Murathan Mungan’ın “Aşkın Cep Defteri”nden, “Aşk ve Fotoğraf” bölümünden bazı alıntılar.
…
Aşk fotoğrafları, ima eder.
Bir an, bir aşkı ima eder.
Bazen sıradan bir an, büyük bir aşkı ima eder.
Akıp giden zamanın içinde o bir tek an, insanı bütün sürece inandırır. Temsil gücü yüksek bir fotoğraftaki anın biricikliği, zamanın geçiciliği kadar, sürecin bütününe de bir göndermedir. Görünen bir tek anın, görünmeyen anların çağrışımlarını da kapsadığı bilinir. Geçip gidenin ardından, yinelenebilirliğin olasılığını akla düşürür. Görüntünün yarattığı kışkırtma, aynından bir tane daha yaşamaya ilişkin bir varoluş iştahı yaratır insanda.

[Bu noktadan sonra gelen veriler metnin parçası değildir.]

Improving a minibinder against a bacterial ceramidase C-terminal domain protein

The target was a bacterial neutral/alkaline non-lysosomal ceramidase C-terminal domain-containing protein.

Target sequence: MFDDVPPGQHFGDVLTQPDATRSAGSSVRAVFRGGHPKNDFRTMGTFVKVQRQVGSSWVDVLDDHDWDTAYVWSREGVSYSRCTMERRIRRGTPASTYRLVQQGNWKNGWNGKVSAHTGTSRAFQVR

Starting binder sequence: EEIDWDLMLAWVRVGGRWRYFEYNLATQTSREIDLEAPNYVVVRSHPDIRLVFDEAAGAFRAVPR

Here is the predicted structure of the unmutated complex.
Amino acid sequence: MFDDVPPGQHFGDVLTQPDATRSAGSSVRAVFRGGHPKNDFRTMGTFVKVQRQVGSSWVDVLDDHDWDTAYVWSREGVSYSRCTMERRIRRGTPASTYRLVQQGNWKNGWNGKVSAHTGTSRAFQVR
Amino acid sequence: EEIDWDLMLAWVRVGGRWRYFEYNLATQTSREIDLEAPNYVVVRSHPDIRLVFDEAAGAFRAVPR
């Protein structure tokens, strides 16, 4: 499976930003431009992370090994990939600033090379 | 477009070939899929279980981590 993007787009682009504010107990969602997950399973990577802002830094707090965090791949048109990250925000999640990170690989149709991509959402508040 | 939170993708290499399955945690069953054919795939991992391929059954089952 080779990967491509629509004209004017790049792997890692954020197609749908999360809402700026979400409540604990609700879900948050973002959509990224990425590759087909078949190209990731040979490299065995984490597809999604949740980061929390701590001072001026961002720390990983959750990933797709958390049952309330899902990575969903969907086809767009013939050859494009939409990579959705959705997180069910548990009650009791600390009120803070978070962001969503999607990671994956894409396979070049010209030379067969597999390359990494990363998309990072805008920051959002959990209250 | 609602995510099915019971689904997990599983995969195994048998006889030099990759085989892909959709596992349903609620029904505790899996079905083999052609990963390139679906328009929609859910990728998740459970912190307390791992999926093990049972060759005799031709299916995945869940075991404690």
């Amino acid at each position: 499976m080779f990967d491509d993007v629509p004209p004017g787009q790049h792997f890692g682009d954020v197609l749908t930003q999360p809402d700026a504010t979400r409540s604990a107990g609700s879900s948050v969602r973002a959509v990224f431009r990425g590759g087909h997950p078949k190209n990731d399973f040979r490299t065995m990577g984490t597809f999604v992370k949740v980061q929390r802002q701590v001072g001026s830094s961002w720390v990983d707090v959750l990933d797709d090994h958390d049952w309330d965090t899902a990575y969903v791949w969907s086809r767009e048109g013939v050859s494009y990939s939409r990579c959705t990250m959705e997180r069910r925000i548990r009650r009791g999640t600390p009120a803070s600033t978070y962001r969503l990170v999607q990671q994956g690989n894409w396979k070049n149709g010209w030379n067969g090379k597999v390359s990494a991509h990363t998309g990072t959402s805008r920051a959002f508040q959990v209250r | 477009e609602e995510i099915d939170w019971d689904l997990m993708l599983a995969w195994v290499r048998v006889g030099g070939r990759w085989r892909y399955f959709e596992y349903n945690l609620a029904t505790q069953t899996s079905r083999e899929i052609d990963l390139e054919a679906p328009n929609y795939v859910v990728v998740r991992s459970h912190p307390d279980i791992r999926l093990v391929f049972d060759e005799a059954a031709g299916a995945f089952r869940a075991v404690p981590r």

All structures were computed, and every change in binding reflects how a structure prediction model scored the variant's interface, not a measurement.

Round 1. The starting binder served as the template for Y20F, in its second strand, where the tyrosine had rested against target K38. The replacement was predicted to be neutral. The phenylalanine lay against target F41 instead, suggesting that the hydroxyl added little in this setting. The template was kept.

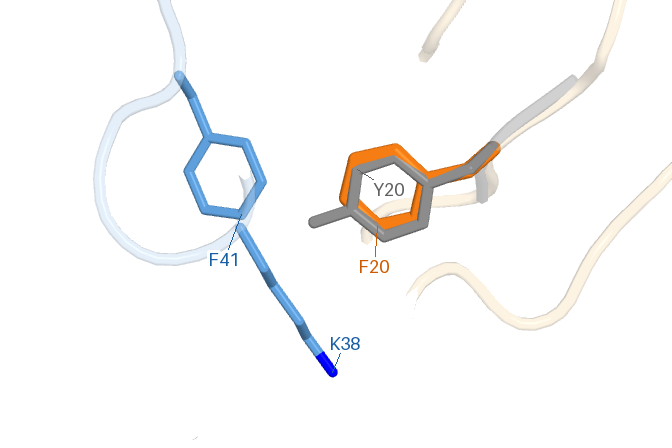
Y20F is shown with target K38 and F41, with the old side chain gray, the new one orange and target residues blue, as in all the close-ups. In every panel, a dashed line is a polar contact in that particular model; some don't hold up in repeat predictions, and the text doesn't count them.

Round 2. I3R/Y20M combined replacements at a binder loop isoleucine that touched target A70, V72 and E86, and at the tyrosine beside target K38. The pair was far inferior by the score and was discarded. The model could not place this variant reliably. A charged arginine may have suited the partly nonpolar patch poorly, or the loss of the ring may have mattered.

Söylemek bile fazla, ama aşk fotoğrafları derken, daha çok yeniyetmelere yönelik ticari kaygılarla yapılandırılmış kadın-erkek ilişkisinin (ya da onların birebir taklidi olarak üretilmiş erkek-erkek ya da kadın-kadın ilişkisinin) mevcut klişe pozlarını geleneksel ya da modernleştirilmiş çeşitlemeleriyle çoğaltan piyasa işi “aşk kartpostalları”nı değil, has fotoğraf sanatçılarının çektiği koyu kıvam fotoğrafları kastediyorum. Işığın ya da gölgenin, en az kadın ya da erkeğin hali kadar içimize dokunduğu fotoğrafları.
Hatta giderek “fotoğraf”ın kendisinin bir aşk olmasını.”